The teleconferencing service provider has become a household name and investor favorite of the year since the coronavirus pandemic, as companies and schools have adopted its services for virtual classes, office meet-ups, and social networking.
The San Jose, California-based company is now shifting its focus to its two-year-old cloud calling product Zoom Phone and conference-hosting product Zoom Rooms, as bigger players like Facebook (FB.O) and Alphabet (GOOGL.O) Google amp even their video products.
“The acquisition is expected to help strengthen Zoom’s presence with enterprise customers and allow it to accelerate its long-term growth opportunities by adding a $24 billion call center market,” Zoom said in a statement.

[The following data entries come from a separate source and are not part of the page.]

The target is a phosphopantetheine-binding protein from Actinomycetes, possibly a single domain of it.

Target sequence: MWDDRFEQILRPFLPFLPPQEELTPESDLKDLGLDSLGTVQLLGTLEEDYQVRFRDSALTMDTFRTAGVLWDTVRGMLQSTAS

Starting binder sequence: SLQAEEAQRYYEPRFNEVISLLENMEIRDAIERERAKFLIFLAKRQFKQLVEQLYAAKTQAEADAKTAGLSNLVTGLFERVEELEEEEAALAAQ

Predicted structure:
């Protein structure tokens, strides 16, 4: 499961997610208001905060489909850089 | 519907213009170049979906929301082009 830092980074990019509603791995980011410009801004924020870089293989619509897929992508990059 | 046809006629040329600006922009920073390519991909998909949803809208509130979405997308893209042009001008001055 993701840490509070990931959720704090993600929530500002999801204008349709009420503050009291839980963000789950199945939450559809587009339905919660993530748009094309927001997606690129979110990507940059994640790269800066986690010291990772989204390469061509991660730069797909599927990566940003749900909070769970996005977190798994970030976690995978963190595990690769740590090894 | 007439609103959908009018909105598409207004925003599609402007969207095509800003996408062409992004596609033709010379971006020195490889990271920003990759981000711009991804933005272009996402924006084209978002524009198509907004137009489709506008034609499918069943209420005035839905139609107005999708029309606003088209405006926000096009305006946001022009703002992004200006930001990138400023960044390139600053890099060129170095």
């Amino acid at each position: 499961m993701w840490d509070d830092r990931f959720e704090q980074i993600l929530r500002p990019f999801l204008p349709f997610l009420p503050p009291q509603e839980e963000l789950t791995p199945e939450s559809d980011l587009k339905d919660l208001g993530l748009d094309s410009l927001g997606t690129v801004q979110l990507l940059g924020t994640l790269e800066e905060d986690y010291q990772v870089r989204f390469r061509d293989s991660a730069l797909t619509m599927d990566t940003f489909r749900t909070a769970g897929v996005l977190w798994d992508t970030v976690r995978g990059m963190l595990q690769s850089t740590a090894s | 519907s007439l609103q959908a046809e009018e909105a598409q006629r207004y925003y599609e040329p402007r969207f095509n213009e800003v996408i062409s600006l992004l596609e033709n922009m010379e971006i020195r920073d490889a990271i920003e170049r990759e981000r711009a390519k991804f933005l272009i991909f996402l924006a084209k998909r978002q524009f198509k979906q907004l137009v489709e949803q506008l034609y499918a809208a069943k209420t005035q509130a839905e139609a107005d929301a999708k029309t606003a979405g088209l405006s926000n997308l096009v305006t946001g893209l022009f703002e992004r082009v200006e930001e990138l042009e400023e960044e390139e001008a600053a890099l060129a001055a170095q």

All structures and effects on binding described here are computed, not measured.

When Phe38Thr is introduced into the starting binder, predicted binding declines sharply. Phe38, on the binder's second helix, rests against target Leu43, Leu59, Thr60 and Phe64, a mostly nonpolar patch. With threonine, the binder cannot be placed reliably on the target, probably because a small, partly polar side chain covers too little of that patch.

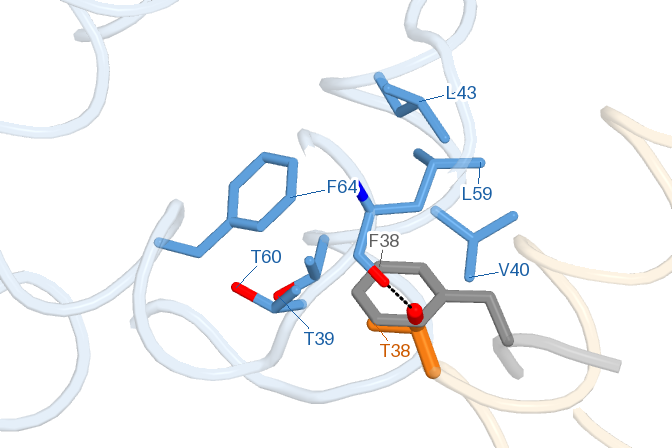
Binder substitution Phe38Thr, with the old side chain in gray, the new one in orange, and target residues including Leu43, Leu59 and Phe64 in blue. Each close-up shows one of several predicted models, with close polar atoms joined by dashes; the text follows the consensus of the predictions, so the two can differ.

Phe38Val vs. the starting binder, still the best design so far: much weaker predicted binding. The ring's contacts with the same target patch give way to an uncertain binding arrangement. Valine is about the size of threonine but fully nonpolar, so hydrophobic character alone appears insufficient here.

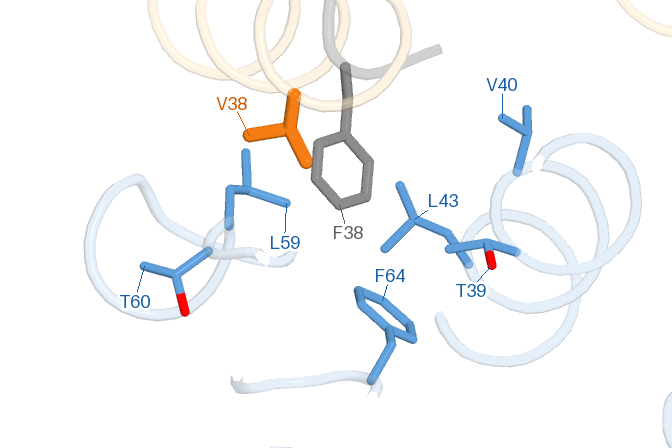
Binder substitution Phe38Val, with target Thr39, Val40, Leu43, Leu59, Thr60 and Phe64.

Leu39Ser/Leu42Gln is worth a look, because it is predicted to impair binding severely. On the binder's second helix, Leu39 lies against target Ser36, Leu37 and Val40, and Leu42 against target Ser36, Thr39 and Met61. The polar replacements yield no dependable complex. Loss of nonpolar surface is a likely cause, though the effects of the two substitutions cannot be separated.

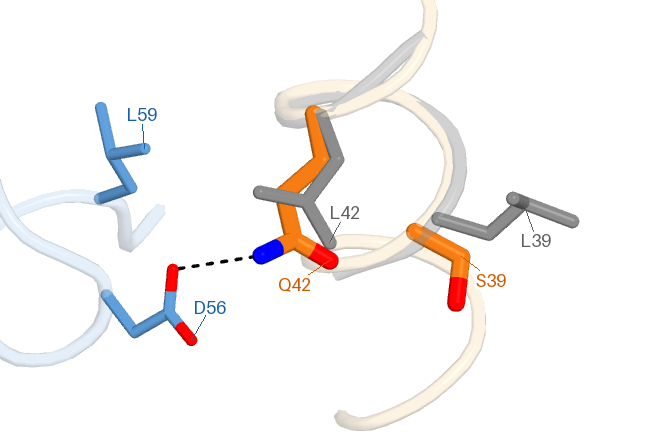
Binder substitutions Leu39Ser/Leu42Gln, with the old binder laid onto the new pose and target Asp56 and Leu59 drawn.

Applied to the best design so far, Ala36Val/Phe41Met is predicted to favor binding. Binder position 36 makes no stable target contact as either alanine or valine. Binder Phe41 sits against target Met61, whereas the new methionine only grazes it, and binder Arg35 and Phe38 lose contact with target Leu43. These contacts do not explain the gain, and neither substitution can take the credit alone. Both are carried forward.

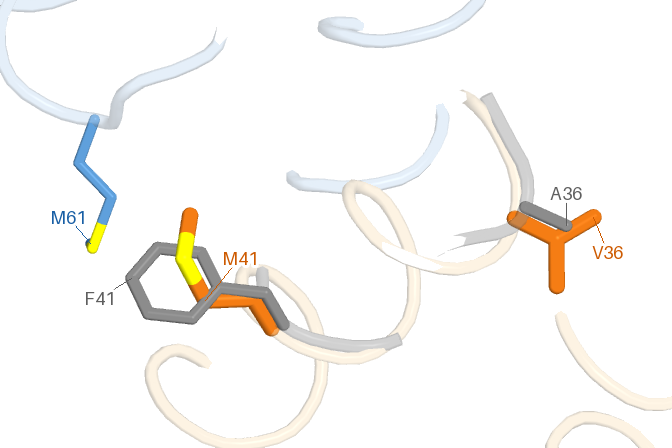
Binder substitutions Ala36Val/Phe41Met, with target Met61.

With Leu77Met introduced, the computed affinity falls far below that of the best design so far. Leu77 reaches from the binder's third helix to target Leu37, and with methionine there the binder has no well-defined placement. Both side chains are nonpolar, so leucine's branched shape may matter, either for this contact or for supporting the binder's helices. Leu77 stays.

It added that the acquisition will complement Zoom Phone, an alternative to legacy phone offerings, by adding business customers from Five9 and combining its call center software to improve customer interaction across channels.
Five9 will become an operating unit of Zoom and its CEO, Rowan Trollope, will become company president, remaining as head of the unit after the deal, which is expected to close in the first half of 2022.
Global spending on cloud-based conferencing is expected to reach $5.41 billion this year, up from $5.02 billion in 2020, according to technology consulting firm Gartner.